• [Work task]: Go through the records below and return each line that has "side" in it.

• [Record extracts]:
▼
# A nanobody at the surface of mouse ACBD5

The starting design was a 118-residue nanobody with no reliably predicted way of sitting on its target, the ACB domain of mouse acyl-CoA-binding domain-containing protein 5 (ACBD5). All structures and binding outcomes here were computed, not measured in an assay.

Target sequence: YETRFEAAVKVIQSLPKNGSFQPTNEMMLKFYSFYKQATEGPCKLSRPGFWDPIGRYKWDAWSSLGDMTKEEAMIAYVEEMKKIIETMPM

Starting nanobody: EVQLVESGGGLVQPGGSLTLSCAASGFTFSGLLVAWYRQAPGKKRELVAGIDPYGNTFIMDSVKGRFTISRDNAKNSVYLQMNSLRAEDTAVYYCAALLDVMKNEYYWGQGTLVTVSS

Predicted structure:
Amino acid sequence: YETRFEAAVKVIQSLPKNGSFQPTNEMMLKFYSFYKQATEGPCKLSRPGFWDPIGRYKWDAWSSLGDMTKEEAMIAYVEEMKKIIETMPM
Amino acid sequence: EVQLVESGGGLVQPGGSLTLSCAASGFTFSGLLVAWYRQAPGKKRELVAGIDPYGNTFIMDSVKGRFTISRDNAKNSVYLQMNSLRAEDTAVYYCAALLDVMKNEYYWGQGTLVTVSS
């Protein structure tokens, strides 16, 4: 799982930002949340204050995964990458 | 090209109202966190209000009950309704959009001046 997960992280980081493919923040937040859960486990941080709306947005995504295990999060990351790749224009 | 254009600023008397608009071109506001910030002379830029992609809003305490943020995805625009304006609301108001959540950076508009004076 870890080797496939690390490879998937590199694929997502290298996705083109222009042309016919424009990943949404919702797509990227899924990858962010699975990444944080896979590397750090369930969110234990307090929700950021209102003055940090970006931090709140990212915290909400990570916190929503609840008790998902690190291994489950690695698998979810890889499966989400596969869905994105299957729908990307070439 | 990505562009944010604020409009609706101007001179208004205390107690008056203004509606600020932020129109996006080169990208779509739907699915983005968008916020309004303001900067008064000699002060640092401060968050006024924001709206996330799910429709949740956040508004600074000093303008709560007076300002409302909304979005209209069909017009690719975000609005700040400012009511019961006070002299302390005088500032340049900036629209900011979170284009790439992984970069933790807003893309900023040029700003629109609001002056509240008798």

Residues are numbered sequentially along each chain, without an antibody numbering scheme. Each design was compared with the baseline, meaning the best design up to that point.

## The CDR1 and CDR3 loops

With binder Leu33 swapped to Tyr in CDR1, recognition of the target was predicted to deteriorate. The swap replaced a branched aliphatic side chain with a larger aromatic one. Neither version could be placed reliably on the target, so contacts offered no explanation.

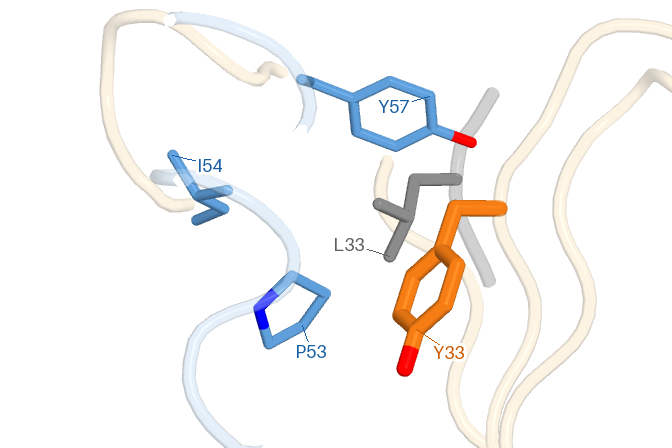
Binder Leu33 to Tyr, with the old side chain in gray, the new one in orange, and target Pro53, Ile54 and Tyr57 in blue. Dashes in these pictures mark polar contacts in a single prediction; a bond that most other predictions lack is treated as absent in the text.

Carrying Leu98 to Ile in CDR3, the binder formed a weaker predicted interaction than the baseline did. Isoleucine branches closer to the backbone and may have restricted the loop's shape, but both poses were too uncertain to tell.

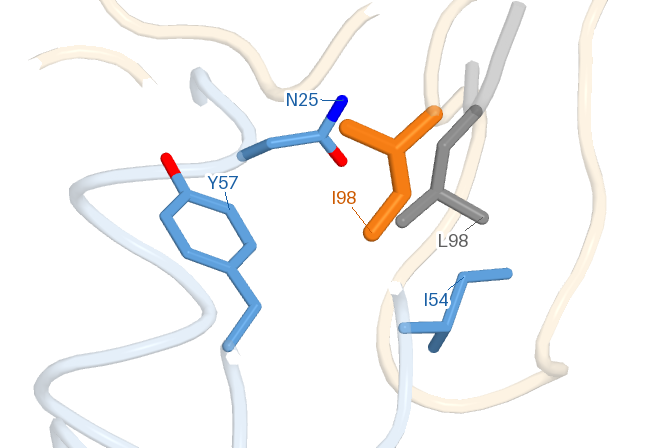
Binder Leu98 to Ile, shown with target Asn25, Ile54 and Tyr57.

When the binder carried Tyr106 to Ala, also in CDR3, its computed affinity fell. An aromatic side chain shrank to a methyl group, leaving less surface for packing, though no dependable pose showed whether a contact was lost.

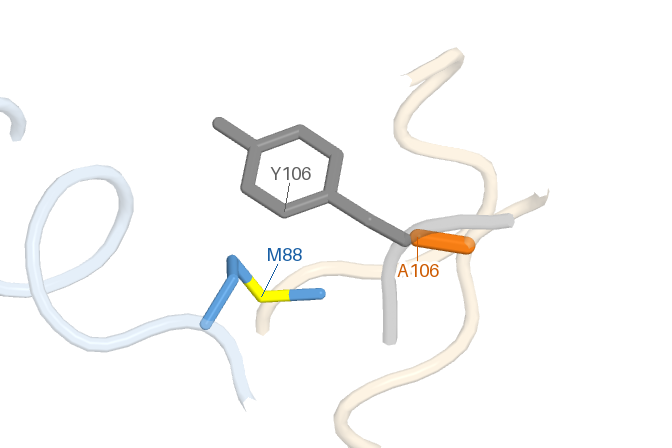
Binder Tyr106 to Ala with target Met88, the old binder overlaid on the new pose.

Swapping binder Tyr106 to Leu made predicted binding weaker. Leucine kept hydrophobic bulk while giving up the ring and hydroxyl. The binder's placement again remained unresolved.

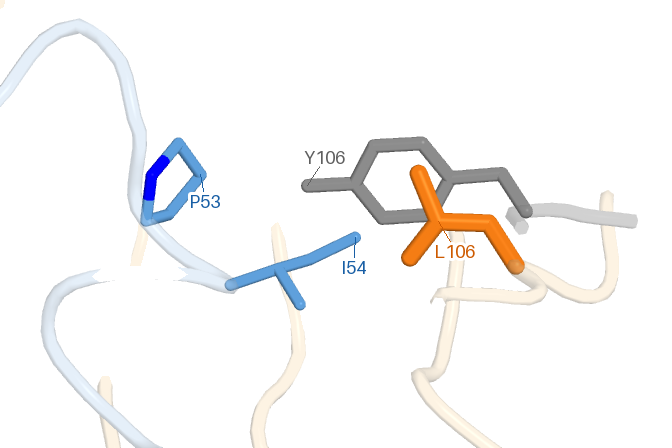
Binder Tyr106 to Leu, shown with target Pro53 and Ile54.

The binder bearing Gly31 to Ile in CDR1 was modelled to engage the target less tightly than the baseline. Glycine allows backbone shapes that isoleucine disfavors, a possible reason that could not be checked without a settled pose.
▲
• [Expected answer]:
With binder Leu33 swapped to Tyr in CDR1, recognition of the target was predicted to deteriorate. The swap replaced a branched aliphatic side chain with a larger aromatic one. Neither version could be placed reliably on the target, so contacts offered no explanation.
Binder Leu33 to Tyr, with the old side chain in gray, the new one in orange, and target Pro53, Ile54 and Tyr57 in blue. Dashes in these pictures mark polar contacts in a single prediction; a bond that most other predictions lack is treated as absent in the text.
When the binder carried Tyr106 to Ala, also in CDR3, its computed affinity fell. An aromatic side chain shrank to a methyl group, leaving less surface for packing, though no dependable pose showed whether a contact was lost.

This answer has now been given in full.